:: LISTED RECORDS ::
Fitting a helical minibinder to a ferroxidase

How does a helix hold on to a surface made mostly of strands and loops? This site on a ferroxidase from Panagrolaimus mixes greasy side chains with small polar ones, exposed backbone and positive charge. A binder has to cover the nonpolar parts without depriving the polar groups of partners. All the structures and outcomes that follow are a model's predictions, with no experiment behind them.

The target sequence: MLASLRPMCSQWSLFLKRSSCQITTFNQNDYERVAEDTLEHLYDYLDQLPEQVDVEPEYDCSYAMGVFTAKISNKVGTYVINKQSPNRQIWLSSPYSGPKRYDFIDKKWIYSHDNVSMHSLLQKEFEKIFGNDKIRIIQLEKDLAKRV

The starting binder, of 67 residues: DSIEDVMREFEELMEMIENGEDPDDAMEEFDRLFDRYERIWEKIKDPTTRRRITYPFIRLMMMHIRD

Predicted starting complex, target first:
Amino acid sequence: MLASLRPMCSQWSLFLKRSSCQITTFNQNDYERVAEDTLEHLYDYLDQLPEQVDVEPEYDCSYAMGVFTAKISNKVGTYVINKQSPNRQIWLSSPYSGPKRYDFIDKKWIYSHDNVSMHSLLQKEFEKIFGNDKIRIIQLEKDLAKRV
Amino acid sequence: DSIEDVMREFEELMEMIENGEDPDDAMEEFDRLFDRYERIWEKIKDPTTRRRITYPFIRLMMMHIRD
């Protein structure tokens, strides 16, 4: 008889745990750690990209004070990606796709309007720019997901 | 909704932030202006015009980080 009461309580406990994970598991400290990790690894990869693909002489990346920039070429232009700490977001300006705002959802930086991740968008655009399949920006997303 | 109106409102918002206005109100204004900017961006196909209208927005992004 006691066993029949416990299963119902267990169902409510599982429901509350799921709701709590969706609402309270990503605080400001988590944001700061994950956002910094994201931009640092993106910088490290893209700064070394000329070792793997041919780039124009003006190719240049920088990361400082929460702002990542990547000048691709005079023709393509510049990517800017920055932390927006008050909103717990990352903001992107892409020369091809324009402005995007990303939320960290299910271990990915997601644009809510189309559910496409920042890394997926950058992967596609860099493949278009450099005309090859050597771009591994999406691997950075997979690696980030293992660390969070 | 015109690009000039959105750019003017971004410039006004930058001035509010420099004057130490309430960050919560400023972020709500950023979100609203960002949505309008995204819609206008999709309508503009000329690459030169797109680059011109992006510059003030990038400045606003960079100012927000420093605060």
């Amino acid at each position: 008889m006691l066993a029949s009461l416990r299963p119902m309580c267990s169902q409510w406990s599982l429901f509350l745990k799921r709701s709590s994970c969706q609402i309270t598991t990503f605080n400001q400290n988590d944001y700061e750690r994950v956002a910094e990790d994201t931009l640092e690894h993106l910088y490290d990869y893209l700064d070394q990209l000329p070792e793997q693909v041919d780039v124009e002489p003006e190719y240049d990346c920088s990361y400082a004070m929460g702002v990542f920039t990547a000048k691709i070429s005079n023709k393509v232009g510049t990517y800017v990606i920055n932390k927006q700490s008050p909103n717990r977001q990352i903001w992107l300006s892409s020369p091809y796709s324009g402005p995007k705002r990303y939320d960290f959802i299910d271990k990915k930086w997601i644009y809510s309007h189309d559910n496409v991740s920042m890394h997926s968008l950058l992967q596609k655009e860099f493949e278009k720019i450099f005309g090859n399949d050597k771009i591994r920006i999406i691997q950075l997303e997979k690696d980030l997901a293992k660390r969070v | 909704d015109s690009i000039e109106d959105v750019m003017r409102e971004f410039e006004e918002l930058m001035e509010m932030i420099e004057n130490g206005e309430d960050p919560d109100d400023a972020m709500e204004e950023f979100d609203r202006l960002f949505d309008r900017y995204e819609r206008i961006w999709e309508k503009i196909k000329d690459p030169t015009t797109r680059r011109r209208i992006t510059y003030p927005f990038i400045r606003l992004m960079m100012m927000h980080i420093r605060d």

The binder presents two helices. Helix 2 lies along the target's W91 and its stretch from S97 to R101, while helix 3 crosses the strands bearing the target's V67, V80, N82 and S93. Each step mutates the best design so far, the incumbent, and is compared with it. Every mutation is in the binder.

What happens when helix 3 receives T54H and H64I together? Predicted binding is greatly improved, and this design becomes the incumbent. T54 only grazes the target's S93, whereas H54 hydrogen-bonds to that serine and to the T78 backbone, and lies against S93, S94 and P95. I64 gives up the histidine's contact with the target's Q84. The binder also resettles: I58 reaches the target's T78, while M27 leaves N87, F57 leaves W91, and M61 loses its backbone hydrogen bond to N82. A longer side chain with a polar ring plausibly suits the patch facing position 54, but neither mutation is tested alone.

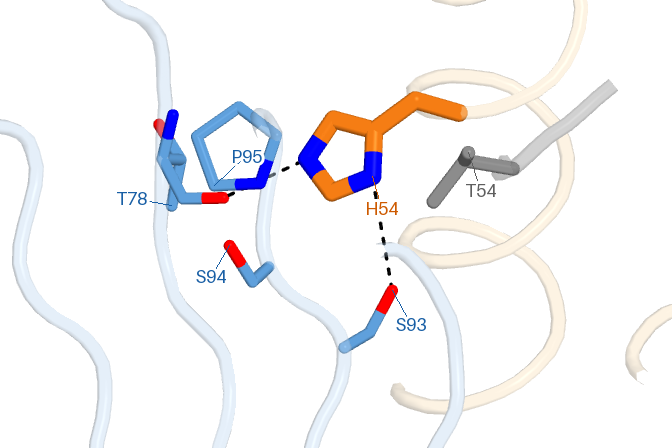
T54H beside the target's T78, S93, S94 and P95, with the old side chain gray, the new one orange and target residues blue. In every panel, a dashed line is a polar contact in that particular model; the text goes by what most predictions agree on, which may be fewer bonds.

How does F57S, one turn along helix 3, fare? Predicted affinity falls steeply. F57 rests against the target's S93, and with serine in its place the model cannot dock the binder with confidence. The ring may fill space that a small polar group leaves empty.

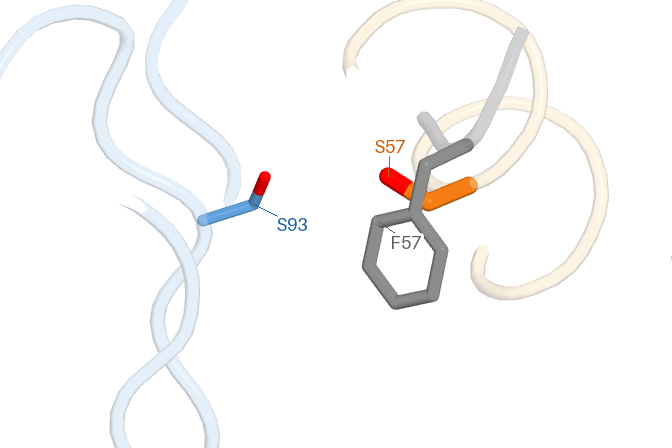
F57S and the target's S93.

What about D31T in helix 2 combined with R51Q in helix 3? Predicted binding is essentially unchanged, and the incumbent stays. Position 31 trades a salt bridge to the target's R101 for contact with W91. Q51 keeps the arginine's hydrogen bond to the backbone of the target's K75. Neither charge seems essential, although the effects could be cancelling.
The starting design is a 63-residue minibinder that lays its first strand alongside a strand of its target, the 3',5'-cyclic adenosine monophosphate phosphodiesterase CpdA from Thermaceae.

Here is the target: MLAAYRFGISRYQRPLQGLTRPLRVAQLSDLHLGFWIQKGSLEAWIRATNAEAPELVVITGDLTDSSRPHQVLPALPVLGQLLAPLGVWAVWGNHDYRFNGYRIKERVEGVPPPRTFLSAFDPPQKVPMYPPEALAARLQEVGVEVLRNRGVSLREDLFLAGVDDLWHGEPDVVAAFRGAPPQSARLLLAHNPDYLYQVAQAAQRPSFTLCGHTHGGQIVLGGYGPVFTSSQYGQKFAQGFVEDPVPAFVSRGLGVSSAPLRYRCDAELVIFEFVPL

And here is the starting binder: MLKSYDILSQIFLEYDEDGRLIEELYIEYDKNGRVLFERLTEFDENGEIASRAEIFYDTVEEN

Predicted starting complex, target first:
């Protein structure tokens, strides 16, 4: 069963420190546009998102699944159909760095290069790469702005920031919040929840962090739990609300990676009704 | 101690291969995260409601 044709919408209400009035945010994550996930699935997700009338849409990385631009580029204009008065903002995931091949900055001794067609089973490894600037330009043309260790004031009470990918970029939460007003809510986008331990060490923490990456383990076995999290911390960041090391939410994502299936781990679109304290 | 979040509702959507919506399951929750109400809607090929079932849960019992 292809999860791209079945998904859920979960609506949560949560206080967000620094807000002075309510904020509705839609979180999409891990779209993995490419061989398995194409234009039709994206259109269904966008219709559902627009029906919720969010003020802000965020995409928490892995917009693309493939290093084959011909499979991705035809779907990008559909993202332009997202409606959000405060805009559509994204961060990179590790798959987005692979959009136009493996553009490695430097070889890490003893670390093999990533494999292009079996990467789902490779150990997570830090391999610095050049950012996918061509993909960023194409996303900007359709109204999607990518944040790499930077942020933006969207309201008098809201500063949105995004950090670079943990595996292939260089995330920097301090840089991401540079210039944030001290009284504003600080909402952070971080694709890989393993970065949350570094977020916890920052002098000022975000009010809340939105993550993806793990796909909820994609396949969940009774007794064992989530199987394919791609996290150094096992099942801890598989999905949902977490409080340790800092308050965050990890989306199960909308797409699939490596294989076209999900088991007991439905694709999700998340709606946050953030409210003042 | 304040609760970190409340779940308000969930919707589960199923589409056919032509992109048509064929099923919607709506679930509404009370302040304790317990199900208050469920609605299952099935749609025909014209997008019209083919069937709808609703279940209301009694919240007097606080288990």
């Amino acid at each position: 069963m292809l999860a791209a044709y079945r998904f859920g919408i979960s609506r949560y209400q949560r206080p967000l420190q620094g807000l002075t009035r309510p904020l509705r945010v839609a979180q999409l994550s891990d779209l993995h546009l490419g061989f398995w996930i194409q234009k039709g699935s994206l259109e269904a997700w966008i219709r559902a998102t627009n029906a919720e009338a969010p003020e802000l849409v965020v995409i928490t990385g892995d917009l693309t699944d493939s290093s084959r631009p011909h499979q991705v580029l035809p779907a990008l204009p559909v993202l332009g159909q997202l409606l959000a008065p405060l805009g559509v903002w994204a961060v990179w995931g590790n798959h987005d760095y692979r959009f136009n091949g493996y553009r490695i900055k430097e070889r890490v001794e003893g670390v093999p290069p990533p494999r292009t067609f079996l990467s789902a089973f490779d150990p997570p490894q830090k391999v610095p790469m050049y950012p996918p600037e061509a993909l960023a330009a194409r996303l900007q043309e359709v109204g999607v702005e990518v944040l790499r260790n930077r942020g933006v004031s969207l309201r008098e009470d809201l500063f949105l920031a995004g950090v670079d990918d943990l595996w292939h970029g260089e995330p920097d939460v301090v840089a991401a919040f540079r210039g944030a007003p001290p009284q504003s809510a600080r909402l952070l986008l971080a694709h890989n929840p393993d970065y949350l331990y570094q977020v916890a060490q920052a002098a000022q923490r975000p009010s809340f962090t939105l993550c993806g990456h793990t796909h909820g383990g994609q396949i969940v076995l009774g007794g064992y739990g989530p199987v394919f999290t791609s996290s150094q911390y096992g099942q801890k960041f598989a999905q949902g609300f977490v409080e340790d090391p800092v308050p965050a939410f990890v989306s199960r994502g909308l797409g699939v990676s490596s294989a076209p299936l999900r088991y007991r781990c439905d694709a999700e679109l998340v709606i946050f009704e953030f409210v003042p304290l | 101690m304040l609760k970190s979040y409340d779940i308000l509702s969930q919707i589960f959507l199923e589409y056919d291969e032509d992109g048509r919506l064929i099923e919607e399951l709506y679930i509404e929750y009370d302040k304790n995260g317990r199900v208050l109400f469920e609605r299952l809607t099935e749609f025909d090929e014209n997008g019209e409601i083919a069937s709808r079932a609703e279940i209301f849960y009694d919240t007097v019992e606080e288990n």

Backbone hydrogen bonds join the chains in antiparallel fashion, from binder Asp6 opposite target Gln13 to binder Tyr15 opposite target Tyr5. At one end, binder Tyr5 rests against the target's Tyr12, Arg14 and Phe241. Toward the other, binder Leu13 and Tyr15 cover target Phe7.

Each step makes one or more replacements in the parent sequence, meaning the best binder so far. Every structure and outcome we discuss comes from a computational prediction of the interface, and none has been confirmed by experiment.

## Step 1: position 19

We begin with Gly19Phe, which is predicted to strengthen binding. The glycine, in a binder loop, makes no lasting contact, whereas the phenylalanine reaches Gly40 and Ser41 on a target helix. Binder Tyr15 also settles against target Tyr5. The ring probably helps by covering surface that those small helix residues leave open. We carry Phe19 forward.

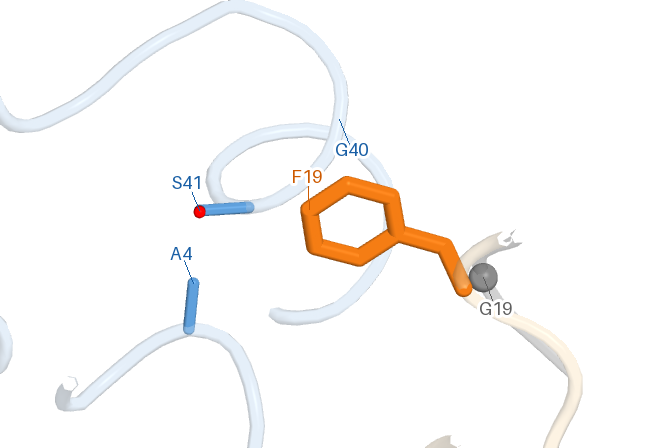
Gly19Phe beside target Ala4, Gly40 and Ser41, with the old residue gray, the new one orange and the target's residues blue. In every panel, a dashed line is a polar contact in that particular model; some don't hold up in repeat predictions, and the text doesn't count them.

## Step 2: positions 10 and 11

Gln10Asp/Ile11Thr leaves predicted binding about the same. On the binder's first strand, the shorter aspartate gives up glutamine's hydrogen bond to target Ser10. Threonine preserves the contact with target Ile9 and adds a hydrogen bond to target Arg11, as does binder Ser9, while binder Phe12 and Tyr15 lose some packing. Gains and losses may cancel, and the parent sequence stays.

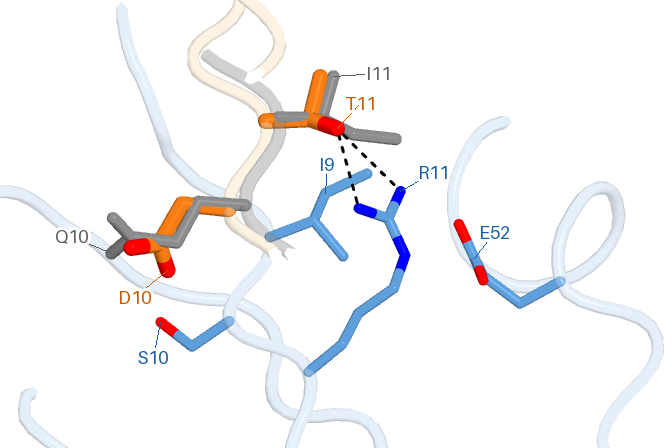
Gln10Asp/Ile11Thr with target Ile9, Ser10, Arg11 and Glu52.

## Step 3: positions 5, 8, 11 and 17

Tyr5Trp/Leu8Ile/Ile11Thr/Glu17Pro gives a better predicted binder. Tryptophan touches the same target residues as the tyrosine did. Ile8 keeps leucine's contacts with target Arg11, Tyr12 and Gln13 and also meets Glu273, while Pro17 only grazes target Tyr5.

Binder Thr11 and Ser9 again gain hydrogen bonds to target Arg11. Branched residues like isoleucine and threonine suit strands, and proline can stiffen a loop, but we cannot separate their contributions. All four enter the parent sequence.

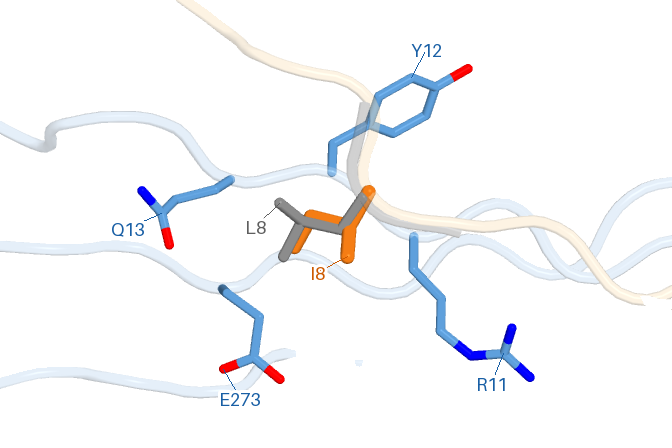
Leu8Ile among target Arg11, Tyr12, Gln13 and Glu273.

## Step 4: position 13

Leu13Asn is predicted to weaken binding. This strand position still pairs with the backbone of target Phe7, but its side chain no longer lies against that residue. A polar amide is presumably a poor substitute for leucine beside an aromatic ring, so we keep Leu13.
:::
Where a line in the material above holds "starting", copy that line.

The starting binder, of 67 residues: DSIEDVMREFEELMEMIENGEDPDDAMEEFDRLFDRYERIWEKIKDPTTRRRITYPFIRLMMMHIRD
Predicted starting complex, target first:
The starting design is a 63-residue minibinder that lays its first strand alongside a strand of its target, the 3',5'-cyclic adenosine monophosphate phosphodiesterase CpdA from Thermaceae.
And here is the starting binder: MLKSYDILSQIFLEYDEDGRLIEELYIEYDKNGRVLFERLTEFDENGEIASRAEIFYDTVEEN
Predicted starting complex, target first:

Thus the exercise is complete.